The answer must consist of every line from the data that holds "computed".

★ ★ ★ ★ ★

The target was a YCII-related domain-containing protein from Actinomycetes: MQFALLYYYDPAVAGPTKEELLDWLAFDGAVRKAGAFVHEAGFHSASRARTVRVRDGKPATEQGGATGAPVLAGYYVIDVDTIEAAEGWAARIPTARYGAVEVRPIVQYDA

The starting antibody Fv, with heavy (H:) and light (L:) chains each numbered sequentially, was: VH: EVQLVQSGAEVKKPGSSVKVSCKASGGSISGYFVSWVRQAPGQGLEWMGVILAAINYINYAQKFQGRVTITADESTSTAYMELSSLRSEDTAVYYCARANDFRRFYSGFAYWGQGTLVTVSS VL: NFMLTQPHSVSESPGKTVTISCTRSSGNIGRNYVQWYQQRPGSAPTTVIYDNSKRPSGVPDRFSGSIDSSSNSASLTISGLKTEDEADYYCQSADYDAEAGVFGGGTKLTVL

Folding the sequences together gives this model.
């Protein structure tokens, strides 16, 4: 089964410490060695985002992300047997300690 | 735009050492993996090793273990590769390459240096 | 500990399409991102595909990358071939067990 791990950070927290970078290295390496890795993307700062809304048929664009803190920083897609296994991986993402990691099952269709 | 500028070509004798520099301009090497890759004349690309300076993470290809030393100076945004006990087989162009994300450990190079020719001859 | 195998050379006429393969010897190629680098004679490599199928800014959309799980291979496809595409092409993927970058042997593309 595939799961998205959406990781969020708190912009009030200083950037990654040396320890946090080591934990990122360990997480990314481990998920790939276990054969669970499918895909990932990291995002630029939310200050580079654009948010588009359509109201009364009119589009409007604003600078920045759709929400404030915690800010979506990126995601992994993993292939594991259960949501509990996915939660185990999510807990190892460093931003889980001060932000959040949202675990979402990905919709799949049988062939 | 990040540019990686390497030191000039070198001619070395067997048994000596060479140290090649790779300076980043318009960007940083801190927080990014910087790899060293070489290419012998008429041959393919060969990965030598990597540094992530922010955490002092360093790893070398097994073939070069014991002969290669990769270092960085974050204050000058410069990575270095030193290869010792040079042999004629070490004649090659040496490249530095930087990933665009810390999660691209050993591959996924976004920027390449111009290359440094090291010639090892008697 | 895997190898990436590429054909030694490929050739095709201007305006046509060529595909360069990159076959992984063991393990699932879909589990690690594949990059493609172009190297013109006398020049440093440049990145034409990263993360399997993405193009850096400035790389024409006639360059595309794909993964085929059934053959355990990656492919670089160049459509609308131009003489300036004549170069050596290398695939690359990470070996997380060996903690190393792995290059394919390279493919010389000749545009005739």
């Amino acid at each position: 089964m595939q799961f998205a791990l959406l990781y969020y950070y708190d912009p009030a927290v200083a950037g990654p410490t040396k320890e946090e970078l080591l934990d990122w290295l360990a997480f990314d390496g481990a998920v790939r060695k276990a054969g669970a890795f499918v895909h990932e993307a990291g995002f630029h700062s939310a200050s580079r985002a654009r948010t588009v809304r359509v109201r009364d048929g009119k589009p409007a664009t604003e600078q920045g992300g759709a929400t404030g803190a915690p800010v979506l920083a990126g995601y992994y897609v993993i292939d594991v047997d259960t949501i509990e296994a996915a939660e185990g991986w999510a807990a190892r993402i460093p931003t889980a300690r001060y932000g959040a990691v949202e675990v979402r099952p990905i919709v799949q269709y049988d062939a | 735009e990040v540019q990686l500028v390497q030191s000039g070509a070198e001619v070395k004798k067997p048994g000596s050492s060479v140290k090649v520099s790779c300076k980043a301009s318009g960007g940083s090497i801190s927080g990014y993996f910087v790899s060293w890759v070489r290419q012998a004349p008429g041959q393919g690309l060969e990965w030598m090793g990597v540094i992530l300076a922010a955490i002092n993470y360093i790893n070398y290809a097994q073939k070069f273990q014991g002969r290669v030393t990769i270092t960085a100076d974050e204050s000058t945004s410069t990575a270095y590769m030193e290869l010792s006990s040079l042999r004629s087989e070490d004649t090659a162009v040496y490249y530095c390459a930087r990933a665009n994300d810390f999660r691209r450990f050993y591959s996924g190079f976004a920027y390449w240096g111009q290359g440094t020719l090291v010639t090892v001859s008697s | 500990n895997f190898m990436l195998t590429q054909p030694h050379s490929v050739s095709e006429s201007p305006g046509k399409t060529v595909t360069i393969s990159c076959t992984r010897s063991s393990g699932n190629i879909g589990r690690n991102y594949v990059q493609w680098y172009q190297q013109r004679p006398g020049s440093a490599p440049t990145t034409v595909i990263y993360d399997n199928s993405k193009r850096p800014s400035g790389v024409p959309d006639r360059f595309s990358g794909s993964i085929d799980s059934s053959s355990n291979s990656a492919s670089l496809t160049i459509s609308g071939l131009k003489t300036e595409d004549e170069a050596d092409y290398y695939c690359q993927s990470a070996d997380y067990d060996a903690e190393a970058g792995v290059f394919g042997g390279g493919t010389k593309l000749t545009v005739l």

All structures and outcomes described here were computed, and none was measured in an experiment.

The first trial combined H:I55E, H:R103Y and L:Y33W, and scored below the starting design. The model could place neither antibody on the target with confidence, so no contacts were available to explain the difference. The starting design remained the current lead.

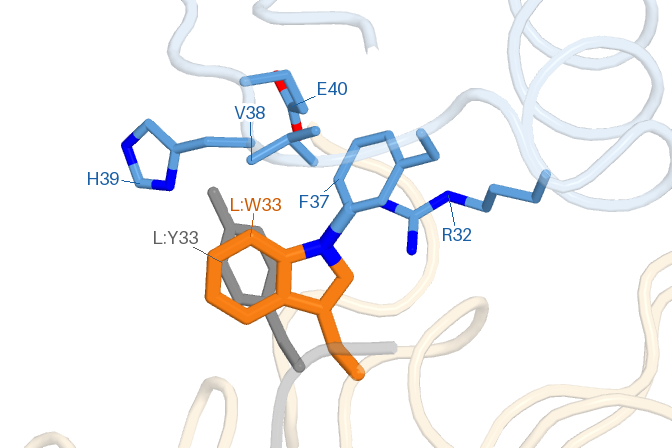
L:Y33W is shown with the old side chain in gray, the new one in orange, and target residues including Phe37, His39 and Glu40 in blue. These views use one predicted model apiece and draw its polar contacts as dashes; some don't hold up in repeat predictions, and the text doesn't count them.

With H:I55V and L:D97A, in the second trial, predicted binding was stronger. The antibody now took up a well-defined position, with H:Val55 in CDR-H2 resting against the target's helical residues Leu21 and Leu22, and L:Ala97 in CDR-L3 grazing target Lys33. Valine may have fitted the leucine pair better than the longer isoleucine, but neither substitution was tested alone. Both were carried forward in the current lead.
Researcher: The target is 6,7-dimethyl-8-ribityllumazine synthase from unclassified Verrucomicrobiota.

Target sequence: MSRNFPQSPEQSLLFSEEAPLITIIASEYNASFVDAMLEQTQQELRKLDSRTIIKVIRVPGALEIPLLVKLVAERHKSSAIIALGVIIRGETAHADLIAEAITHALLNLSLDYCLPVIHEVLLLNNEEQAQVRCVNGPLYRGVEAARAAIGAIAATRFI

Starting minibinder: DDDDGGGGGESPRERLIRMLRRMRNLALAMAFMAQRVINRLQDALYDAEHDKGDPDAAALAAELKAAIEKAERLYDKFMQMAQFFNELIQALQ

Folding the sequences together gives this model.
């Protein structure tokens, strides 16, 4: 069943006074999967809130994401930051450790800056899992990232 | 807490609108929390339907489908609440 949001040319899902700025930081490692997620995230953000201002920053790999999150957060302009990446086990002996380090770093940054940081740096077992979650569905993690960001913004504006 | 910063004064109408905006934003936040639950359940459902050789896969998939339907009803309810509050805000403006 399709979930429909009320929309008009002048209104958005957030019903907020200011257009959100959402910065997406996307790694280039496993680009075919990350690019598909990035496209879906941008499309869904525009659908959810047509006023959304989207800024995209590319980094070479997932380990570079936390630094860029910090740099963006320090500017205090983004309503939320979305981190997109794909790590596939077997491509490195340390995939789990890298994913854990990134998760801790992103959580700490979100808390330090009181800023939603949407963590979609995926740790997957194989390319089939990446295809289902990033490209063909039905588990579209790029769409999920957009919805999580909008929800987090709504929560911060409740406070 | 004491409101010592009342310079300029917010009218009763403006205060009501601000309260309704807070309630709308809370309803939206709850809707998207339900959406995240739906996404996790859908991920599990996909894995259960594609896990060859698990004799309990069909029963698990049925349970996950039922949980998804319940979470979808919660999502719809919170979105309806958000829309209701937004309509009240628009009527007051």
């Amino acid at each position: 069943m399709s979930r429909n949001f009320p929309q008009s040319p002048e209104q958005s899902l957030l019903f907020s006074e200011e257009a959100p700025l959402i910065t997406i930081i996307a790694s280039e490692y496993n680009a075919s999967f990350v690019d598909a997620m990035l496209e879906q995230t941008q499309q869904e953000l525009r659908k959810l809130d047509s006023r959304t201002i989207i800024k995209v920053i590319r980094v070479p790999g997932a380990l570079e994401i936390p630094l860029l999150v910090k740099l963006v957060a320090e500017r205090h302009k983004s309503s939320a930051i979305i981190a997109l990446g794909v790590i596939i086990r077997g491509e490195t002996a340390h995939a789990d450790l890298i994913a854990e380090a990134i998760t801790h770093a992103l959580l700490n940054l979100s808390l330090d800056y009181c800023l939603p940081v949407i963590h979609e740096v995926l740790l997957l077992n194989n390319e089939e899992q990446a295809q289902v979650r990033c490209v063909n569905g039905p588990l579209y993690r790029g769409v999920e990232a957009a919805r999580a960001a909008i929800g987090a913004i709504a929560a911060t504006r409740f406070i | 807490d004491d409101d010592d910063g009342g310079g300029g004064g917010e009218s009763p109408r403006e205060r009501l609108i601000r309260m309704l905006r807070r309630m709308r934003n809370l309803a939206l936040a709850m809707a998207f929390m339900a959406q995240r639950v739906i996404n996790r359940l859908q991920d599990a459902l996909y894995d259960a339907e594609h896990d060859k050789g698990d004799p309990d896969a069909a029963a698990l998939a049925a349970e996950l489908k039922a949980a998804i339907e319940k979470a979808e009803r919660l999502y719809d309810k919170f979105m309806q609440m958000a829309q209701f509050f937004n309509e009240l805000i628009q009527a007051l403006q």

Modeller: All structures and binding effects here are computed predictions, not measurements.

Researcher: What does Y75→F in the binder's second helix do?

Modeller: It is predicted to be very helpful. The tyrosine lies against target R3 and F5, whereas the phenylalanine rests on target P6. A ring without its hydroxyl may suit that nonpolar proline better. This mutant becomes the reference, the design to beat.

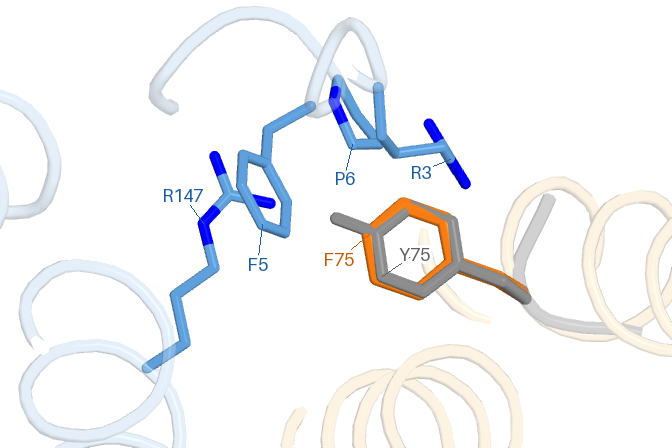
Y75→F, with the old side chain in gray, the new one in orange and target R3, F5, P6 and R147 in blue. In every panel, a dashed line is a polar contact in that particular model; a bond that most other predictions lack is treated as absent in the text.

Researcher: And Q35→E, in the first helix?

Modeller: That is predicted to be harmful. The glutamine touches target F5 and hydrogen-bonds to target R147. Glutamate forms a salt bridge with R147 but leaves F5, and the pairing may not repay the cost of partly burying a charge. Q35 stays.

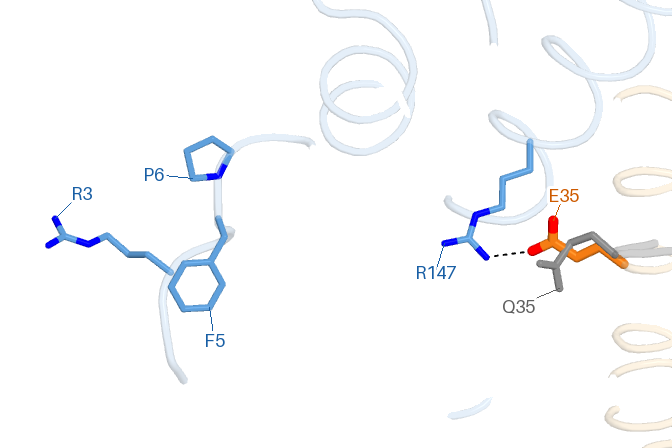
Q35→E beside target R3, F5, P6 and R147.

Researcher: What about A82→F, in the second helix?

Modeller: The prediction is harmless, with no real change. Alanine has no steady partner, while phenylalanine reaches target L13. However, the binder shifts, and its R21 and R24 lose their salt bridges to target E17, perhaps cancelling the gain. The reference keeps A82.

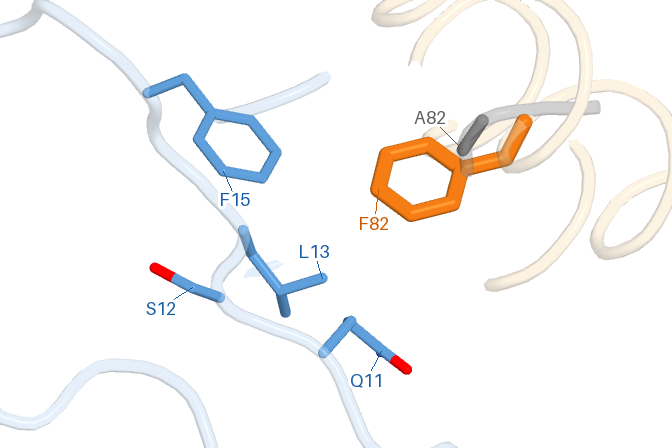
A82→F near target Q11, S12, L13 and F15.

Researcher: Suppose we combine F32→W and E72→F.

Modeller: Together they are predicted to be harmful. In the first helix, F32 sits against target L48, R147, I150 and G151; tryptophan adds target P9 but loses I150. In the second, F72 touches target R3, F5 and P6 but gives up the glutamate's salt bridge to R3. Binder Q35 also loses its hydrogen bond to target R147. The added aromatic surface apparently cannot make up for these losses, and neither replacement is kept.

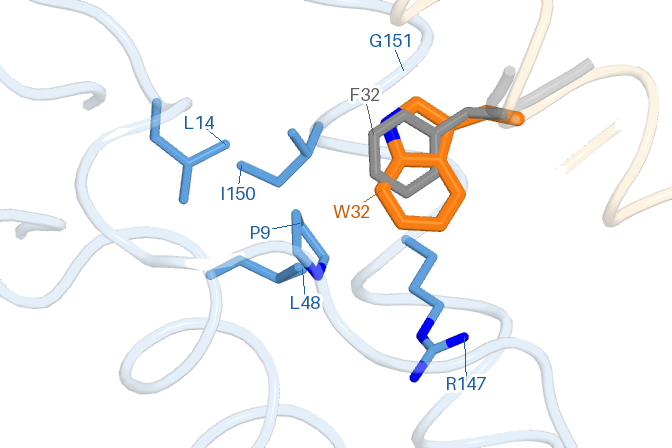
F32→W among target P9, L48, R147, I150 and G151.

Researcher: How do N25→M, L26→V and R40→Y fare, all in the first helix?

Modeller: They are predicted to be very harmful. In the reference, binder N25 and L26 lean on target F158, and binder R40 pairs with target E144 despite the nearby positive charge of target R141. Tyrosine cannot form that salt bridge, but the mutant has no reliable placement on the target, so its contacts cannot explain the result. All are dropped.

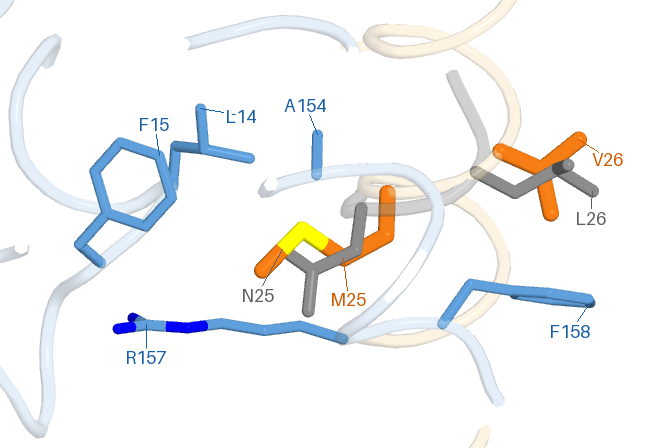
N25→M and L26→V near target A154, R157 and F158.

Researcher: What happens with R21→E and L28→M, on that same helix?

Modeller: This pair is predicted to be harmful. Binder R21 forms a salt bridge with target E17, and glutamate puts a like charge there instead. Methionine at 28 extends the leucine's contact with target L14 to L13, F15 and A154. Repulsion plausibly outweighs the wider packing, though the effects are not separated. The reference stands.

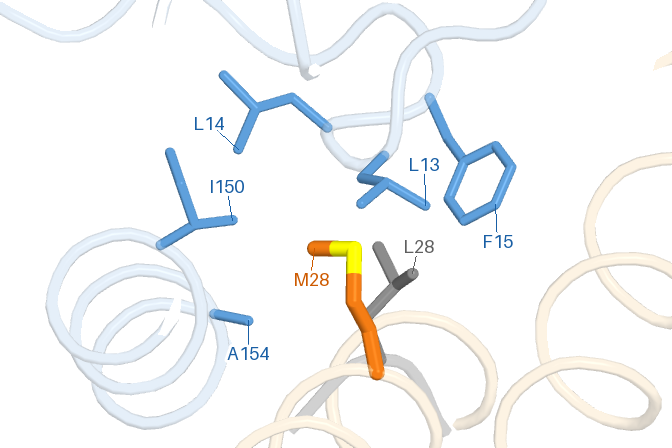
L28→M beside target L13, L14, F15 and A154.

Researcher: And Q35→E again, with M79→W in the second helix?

★ ★ ★ ★ ★

> **Solved exercise**:
All structures and outcomes described here were computed, and none was measured in an experiment.
Modeller: All structures and binding effects here are computed predictions, not measurements.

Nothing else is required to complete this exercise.